"""

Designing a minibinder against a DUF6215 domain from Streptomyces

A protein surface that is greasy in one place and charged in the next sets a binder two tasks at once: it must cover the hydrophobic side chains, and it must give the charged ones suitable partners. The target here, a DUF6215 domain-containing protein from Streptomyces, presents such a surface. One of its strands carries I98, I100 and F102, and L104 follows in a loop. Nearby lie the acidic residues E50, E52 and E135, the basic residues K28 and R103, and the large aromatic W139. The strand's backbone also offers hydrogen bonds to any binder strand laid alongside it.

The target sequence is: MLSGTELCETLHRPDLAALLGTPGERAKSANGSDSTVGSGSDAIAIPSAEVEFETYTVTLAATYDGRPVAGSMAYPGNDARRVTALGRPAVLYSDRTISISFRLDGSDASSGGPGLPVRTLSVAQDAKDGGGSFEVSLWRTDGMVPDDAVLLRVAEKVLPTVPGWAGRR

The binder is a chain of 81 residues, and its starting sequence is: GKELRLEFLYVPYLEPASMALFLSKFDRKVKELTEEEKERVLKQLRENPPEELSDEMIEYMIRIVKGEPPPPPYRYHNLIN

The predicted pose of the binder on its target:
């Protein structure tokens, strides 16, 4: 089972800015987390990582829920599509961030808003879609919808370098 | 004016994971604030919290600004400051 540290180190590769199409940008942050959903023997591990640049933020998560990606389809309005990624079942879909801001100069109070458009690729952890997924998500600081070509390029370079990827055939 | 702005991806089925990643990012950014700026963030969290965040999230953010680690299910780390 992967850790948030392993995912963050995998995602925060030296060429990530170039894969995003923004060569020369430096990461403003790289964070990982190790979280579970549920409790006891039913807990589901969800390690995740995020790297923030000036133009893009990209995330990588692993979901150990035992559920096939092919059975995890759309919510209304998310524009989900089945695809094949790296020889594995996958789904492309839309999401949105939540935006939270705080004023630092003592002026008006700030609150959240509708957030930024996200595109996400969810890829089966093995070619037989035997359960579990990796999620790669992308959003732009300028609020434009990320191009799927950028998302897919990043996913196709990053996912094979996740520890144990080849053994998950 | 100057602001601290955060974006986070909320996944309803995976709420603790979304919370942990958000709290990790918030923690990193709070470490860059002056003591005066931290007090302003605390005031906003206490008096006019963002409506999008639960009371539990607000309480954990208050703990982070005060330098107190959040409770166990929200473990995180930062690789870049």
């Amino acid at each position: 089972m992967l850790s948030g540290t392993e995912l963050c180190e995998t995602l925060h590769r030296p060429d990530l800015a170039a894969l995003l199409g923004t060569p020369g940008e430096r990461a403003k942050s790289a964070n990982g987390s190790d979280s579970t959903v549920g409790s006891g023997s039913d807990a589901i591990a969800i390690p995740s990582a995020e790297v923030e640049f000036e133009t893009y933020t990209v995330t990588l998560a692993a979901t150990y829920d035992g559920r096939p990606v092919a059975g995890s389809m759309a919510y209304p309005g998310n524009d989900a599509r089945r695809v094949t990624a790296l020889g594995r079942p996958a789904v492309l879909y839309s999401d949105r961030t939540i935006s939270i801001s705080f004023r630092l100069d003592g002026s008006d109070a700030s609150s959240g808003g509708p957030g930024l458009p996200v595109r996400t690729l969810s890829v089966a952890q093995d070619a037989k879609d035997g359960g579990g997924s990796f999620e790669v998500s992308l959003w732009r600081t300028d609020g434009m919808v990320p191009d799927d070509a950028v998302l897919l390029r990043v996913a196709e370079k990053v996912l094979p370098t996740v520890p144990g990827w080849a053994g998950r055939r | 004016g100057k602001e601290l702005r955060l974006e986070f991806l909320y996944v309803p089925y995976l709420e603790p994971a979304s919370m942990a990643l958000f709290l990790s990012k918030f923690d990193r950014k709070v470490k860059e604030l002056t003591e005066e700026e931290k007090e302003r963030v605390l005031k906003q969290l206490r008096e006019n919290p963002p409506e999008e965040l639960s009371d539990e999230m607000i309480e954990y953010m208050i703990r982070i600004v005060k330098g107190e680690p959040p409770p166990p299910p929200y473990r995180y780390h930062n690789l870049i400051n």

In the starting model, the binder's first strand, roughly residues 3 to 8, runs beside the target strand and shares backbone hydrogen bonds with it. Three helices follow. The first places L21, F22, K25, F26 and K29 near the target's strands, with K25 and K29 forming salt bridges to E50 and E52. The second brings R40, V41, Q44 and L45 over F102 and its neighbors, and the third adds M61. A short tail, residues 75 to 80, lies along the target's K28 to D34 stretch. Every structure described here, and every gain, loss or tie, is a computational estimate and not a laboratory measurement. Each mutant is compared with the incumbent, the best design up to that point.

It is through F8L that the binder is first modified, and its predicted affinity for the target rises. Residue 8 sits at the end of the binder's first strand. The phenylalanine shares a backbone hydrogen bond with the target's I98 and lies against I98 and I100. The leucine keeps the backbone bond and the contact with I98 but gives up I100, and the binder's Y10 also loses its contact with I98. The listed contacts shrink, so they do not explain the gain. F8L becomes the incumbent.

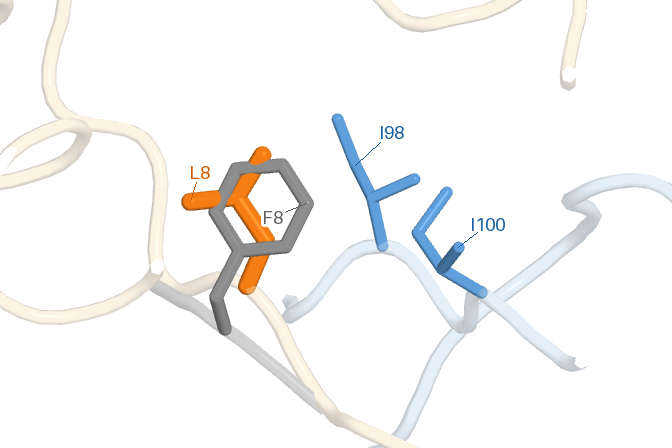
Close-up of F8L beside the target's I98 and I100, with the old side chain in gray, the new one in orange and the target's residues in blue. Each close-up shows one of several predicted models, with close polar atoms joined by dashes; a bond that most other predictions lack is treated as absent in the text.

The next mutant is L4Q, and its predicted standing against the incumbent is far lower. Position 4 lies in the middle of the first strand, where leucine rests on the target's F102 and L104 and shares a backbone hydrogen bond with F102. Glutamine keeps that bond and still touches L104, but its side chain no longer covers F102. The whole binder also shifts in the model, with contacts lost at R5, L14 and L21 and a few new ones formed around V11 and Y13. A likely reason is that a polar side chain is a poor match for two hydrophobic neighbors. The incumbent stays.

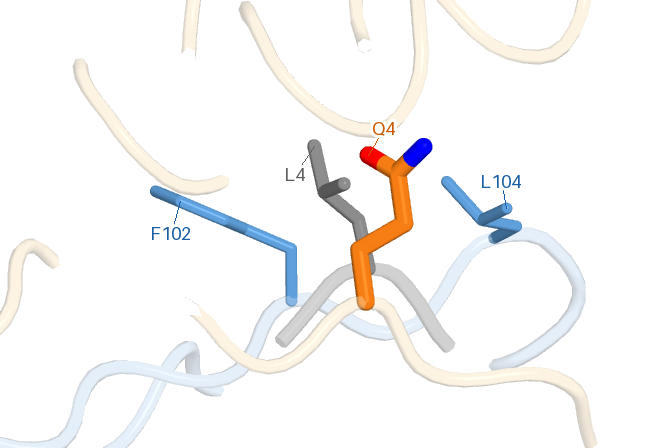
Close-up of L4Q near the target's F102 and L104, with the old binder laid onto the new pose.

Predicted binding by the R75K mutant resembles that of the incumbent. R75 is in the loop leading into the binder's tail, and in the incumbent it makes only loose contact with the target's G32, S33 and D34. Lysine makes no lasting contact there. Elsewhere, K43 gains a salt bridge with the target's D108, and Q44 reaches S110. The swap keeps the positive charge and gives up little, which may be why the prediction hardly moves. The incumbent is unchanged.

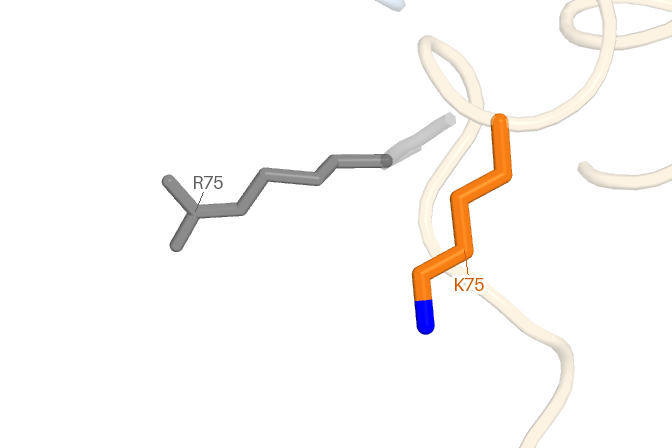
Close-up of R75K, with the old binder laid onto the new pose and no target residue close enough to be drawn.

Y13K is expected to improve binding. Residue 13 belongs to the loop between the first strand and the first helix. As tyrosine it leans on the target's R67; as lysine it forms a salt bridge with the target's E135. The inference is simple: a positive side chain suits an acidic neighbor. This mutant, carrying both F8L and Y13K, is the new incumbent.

"""

What is being asked:
Print, exactly as written, the lines from the one containing "Predicted binding by" to the end of the material, both ends included, and nothing else; no pictures.

Your solution:
Predicted binding by the R75K mutant resembles that of the incumbent. R75 is in the loop leading into the binder's tail, and in the incumbent it makes only loose contact with the target's G32, S33 and D34. Lysine makes no lasting contact there. Elsewhere, K43 gains a salt bridge with the target's D108, and Q44 reaches S110. The swap keeps the positive charge and gives up little, which may be why the prediction hardly moves. The incumbent is unchanged.

Close-up of R75K, with the old binder laid onto the new pose and no target residue close enough to be drawn.

Y13K is expected to improve binding. Residue 13 belongs to the loop between the first strand and the first helix. As tyrosine it leans on the target's R67; as lysine it forms a salt bridge with the target's E135. The inference is simple: a positive side chain suits an acidic neighbor. This mutant, carrying both F8L and Y13K, is the new incumbent.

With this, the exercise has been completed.